Assigned task —
Leave out the pictures and copy the remaining records exactly.

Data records

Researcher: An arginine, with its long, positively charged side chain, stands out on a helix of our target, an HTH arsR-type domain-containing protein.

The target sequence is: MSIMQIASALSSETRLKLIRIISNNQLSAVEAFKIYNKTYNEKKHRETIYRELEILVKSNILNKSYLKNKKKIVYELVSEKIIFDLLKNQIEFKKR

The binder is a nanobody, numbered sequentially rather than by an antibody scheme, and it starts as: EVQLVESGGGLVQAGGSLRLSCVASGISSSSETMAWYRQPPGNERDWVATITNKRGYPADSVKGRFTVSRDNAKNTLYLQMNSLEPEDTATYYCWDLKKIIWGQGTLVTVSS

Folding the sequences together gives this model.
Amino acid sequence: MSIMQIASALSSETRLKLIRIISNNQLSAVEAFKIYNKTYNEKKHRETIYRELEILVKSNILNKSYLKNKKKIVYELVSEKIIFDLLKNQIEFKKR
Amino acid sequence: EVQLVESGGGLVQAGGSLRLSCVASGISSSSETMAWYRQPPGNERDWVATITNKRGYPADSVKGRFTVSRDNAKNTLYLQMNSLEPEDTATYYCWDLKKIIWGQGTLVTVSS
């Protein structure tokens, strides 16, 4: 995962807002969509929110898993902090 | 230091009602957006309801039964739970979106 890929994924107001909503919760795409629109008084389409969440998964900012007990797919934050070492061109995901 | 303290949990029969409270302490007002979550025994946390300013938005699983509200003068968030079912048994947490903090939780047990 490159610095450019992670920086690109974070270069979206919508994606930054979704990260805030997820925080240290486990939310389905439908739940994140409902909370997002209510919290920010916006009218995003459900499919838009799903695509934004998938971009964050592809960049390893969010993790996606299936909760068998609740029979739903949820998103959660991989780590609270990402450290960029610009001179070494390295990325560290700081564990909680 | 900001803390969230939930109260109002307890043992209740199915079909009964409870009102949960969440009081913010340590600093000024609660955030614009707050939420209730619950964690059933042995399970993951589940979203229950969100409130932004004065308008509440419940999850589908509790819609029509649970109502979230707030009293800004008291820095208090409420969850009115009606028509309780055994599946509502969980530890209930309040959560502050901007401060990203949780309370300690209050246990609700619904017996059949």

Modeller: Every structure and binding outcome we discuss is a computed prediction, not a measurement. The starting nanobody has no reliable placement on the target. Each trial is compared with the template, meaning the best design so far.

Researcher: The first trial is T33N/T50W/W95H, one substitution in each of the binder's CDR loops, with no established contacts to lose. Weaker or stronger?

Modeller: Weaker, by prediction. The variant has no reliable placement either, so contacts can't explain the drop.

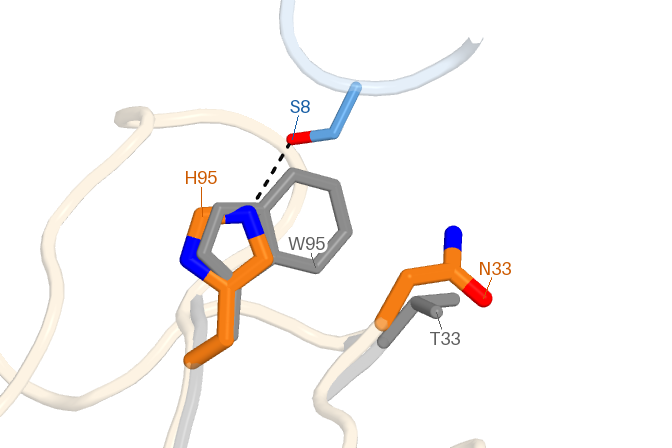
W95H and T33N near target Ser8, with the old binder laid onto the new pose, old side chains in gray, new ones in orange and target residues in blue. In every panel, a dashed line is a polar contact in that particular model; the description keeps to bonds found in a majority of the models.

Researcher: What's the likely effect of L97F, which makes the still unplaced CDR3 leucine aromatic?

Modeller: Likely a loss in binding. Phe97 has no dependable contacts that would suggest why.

Output below —
Researcher: An arginine, with its long, positively charged side chain, stands out on a helix of our target, an HTH arsR-type domain-containing protein.

The target sequence is: MSIMQIASALSSETRLKLIRIISNNQLSAVEAFKIYNKTYNEKKHRETIYRELEILVKSNILNKSYLKNKKKIVYELVSEKIIFDLLKNQIEFKKR

The binder is a nanobody, numbered sequentially rather than by an antibody scheme, and it starts as: EVQLVESGGGLVQAGGSLRLSCVASGISSSSETMAWYRQPPGNERDWVATITNKRGYPADSVKGRFTVSRDNAKNTLYLQMNSLEPEDTATYYCWDLKKIIWGQGTLVTVSS

Folding the sequences together gives this model.
Amino acid sequence: MSIMQIASALSSETRLKLIRIISNNQLSAVEAFKIYNKTYNEKKHRETIYRELEILVKSNILNKSYLKNKKKIVYELVSEKIIFDLLKNQIEFKKR
Amino acid sequence: EVQLVESGGGLVQAGGSLRLSCVASGISSSSETMAWYRQPPGNERDWVATITNKRGYPADSVKGRFTVSRDNAKNTLYLQMNSLEPEDTATYYCWDLKKIIWGQGTLVTVSS
């Protein structure tokens, strides 16, 4: 995962807002969509929110898993902090 | 230091009602957006309801039964739970979106 890929994924107001909503919760795409629109008084389409969440998964900012007990797919934050070492061109995901 | 303290949990029969409270302490007002979550025994946390300013938005699983509200003068968030079912048994947490903090939780047990 490159610095450019992670920086690109974070270069979206919508994606930054979704990260805030997820925080240290486990939310389905439908739940994140409902909370997002209510919290920010916006009218995003459900499919838009799903695509934004998938971009964050592809960049390893969010993790996606299936909760068998609740029979739903949820998103959660991989780590609270990402450290960029610009001179070494390295990325560290700081564990909680 | 900001803390969230939930109260109002307890043992209740199915079909009964409870009102949960969440009081913010340590600093000024609660955030614009707050939420209730619950964690059933042995399970993951589940979203229950969100409130932004004065308008509440419940999850589908509790819609029509649970109502979230707030009293800004008291820095208090409420969850009115009606028509309780055994599946509502969980530890209930309040959560502050901007401060990203949780309370300690209050246990609700619904017996059949």

Modeller: Every structure and binding outcome we discuss is a computed prediction, not a measurement. The starting nanobody has no reliable placement on the target. Each trial is compared with the template, meaning the best design so far.

Researcher: The first trial is T33N/T50W/W95H, one substitution in each of the binder's CDR loops, with no established contacts to lose. Weaker or stronger?

Modeller: Weaker, by prediction. The variant has no reliable placement either, so contacts can't explain the drop.

W95H and T33N near target Ser8, with the old binder laid onto the new pose, old side chains in gray, new ones in orange and target residues in blue. In every panel, a dashed line is a polar contact in that particular model; the description keeps to bonds found in a majority of the models.

Researcher: What's the likely effect of L97F, which makes the still unplaced CDR3 leucine aromatic?

Modeller: Likely a loss in binding. Phe97 has no dependable contacts that would suggest why.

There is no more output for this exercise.